The greatest magic of Cairo is perhaps that one can walk endlessly and aimlessly along its narrow alleys and maybe at any random turn find out that the skyline at the very end of the road shows what everybody knows: the Pyramids. Sitting at the western edge of Giza district, where the Sahara desert already starts to bite the urban boundaries of the city, Keops, Kefren and Mycerinos rise above the ground in their most absolute perfection, because that's what they are, perfect! Just like they have been described in so many of the books of history of architecture that I had to study back in university. The total lack of tourism have left them all completely alone for ourselves, only a red carpet was missing. Even so, you still have to find your way through pushing aside the hordes of aggressive and lying touts that will do the impossible to sell you a souvenir at an exorbitant price, fake tickets for places that require no extra tickets, walk you through a different way that has nothing special and still wanting to charge you for it. The best of it all though, was trying to force us to buy a camel ride, this is in a country where long ago the donkey has taken the place of that animal. In 1700 km (1100 miles) of riding across the desert in Egypt we have come across camels only in the Pyramids!!! One can think compassionately and assume it is the desperation of the economic crises that drives these people and it might very well be one of the main reasons these days. However, their abusive behaviour and their cheating tactics are famous worldwide and they seem to remain alive in both crises and times of abundance, only the excuses change.

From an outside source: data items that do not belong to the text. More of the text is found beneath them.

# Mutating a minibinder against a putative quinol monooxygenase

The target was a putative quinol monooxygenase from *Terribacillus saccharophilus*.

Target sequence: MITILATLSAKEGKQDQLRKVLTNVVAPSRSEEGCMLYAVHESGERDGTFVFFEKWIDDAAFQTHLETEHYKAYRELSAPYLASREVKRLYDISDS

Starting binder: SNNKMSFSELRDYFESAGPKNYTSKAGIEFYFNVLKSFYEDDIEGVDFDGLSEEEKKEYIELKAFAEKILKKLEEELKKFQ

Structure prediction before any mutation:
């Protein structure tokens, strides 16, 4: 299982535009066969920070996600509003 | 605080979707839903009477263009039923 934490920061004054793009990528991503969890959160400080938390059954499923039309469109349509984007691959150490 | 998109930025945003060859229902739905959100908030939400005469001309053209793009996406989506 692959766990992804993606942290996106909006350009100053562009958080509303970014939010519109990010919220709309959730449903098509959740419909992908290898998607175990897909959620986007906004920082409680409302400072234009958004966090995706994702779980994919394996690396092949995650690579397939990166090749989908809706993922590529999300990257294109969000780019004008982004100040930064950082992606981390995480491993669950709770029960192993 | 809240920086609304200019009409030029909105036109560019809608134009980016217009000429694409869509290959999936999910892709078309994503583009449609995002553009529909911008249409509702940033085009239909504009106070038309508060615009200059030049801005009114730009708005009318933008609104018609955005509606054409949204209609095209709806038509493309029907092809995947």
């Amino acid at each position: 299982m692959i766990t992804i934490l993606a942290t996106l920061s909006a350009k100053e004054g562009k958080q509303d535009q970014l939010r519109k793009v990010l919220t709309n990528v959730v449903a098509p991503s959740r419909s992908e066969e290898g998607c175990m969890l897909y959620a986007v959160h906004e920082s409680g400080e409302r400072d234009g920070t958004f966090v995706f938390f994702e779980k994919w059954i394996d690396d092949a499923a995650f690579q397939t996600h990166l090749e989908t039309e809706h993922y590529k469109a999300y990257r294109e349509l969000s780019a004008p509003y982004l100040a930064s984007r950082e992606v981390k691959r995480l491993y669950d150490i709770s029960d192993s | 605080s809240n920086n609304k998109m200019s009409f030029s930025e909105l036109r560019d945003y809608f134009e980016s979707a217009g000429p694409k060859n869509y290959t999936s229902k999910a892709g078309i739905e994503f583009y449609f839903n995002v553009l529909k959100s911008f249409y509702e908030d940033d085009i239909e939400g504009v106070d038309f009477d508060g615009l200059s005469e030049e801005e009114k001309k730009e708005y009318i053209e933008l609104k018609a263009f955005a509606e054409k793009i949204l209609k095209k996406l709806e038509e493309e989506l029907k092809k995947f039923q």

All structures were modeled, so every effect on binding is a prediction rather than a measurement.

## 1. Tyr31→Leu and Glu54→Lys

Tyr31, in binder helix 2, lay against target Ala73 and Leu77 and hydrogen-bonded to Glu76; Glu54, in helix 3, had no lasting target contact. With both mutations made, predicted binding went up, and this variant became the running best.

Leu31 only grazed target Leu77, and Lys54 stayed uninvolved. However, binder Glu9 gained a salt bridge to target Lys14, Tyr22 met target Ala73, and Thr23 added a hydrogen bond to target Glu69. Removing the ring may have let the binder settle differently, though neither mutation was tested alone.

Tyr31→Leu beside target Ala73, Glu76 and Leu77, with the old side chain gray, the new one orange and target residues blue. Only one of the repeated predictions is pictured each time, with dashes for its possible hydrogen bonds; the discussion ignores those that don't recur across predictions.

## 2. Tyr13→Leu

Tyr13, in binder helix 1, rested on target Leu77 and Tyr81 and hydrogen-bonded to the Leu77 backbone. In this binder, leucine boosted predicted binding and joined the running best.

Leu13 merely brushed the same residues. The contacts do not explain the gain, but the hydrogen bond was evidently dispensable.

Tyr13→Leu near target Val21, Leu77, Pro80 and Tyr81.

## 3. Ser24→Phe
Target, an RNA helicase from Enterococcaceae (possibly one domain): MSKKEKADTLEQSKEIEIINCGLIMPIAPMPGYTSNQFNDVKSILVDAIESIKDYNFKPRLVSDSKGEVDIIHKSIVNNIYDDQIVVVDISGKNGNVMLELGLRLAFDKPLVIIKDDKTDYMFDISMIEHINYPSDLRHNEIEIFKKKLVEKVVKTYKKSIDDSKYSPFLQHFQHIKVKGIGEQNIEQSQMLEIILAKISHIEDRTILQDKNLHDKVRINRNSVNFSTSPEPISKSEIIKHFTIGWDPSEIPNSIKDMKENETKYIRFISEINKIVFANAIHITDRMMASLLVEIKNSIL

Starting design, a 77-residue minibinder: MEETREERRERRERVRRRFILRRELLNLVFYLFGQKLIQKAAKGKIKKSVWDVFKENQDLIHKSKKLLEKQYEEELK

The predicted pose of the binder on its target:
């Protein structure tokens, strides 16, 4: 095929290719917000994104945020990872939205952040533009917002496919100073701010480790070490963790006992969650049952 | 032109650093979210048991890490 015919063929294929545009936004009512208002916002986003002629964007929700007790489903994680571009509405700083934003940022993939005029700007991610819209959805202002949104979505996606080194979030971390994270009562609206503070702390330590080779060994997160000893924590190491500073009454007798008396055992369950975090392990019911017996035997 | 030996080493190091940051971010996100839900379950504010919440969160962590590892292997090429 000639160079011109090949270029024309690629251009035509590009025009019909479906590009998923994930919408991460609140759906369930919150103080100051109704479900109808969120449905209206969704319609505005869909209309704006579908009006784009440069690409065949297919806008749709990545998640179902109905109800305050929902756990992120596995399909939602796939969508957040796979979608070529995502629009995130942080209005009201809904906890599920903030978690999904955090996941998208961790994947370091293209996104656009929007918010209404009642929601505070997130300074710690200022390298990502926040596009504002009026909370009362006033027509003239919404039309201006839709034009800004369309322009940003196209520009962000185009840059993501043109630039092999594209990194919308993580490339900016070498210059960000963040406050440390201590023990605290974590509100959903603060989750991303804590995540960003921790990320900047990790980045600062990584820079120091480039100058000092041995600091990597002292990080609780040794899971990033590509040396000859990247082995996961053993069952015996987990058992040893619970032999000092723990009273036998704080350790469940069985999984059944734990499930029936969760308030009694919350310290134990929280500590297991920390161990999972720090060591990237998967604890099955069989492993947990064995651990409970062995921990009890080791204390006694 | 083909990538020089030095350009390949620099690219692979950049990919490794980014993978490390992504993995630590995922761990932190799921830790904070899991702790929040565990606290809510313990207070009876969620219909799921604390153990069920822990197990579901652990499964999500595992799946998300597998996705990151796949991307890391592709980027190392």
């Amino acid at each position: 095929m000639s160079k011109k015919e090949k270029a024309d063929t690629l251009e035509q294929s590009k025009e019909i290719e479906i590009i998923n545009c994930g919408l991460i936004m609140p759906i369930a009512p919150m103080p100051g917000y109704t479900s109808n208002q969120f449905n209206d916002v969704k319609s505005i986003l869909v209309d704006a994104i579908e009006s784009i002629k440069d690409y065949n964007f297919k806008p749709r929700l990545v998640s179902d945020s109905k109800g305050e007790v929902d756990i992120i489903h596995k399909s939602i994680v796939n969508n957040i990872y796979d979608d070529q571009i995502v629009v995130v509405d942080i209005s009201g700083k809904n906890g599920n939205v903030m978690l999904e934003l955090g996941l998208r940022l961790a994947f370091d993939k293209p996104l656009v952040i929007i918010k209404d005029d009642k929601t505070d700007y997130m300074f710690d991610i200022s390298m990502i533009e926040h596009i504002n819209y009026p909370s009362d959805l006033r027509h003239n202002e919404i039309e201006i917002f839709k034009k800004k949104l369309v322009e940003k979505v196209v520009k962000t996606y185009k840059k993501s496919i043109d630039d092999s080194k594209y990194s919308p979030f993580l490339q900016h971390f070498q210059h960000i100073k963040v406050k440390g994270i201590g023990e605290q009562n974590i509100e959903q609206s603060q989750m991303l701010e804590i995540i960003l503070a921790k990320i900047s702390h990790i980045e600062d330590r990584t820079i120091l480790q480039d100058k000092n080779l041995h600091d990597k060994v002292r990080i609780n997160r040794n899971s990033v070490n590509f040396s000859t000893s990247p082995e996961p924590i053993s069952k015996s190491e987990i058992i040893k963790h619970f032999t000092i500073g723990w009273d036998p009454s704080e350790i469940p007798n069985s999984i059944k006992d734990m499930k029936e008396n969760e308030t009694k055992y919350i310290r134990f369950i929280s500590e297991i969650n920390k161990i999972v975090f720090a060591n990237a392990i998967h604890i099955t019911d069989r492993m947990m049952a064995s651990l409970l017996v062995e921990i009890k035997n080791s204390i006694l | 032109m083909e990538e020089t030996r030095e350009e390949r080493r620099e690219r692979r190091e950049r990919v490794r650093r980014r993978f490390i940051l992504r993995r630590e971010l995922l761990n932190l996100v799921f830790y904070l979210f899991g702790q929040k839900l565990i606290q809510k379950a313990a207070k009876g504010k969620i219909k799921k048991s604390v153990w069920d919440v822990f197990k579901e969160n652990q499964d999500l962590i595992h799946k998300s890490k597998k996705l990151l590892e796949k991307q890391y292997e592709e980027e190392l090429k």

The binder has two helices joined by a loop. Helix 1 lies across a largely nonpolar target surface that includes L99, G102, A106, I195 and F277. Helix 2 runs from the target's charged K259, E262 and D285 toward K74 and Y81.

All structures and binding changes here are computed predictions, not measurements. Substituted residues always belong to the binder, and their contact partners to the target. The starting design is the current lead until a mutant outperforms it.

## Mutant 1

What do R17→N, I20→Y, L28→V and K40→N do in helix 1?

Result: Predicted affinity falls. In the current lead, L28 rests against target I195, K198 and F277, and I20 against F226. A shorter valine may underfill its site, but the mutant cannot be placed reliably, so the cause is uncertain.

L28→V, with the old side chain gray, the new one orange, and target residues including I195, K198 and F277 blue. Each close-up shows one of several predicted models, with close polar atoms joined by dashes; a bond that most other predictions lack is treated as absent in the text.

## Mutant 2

We spent a full week in Cairo at Nagui's home, an exceptional man of joyful spirit and contagious smile, that face with great stoicism the hardship of being homosexual in such a religiously repressive society, where on the one hand, gays are condemned and on the other, the amputation of the clitoris is practiced in 80-90% (unofficial data) of the female population. His home in Heliopolis serves as a bunker for the meetings of a dozen of friends that are as exceptional as he is. There, they have given us a magnificent insight into the realities of the country.

Cairo has ended up being truly fascinating to me, it is one of those cities where you can spend ages and still see something new every day. It is one of those places that make me become a sponge trying to absorb as much as I can until saturation and still I never get tired of it. It was the perfect beginning for the long journey lying ahead across the almighty Sahara desert. From here, until Khartoum in Sudan, almost 3000 km of harsh desert await. It is the big gate to this huge continent and I'm anxiously looking forward to it.